AVAILABLE RECORDS |
====

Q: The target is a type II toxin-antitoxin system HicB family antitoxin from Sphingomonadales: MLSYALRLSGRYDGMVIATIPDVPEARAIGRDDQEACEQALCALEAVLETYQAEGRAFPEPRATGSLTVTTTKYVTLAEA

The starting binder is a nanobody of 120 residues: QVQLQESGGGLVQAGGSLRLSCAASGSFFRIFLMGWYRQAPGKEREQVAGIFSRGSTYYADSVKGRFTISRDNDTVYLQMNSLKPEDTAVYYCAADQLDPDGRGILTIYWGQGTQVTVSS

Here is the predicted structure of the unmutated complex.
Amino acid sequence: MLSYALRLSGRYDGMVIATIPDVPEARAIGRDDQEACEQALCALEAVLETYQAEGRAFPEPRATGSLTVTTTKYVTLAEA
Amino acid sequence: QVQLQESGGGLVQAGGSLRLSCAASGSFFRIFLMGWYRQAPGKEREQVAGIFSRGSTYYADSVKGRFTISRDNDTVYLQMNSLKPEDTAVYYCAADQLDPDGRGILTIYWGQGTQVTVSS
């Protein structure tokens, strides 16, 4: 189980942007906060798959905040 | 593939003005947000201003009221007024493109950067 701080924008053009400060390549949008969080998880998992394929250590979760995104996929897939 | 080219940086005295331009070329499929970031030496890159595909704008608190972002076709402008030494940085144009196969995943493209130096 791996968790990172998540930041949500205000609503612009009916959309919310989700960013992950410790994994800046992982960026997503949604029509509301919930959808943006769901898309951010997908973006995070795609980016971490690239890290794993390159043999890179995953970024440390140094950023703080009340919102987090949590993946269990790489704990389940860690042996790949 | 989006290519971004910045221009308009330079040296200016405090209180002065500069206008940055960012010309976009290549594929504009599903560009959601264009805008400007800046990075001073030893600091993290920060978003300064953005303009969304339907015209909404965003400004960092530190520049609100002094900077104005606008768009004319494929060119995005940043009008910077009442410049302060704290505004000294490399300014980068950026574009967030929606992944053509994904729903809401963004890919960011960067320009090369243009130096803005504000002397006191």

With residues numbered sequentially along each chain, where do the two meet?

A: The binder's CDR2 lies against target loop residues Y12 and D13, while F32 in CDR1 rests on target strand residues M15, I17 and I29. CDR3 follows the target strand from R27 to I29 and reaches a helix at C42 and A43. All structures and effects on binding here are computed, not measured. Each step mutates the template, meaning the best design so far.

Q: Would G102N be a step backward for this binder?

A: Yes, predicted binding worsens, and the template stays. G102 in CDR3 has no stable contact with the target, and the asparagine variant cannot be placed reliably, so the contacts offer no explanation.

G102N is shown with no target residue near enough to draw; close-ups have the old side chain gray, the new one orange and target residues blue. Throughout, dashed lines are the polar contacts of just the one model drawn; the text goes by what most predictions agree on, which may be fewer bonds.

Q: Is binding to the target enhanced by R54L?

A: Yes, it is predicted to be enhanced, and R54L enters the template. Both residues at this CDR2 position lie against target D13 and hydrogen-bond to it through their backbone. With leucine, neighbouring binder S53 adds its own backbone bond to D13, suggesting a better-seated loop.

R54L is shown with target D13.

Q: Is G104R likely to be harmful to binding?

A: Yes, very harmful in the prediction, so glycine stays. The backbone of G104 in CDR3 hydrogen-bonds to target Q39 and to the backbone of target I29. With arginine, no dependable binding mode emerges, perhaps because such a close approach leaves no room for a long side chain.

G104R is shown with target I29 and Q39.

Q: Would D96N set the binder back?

====

WHAT IS NEEDED | Go through the listing above and copy each line where the string "against" appears.

WRITTEN ANSWER |
A: The binder's CDR2 lies against target loop residues Y12 and D13, while F32 in CDR1 rests on target strand residues M15, I17 and I29. CDR3 follows the target strand from R27 to I29 and reaches a helix at C42 and A43. All structures and effects on binding here are computed, not measured. Each step mutates the template, meaning the best design so far.
A: Yes, it is predicted to be enhanced, and R54L enters the template. Both residues at this CDR2 position lie against target D13 and hydrogen-bond to it through their backbone. With leucine, neighbouring binder S53 adds its own backbone bond to D13, suggesting a better-seated loop.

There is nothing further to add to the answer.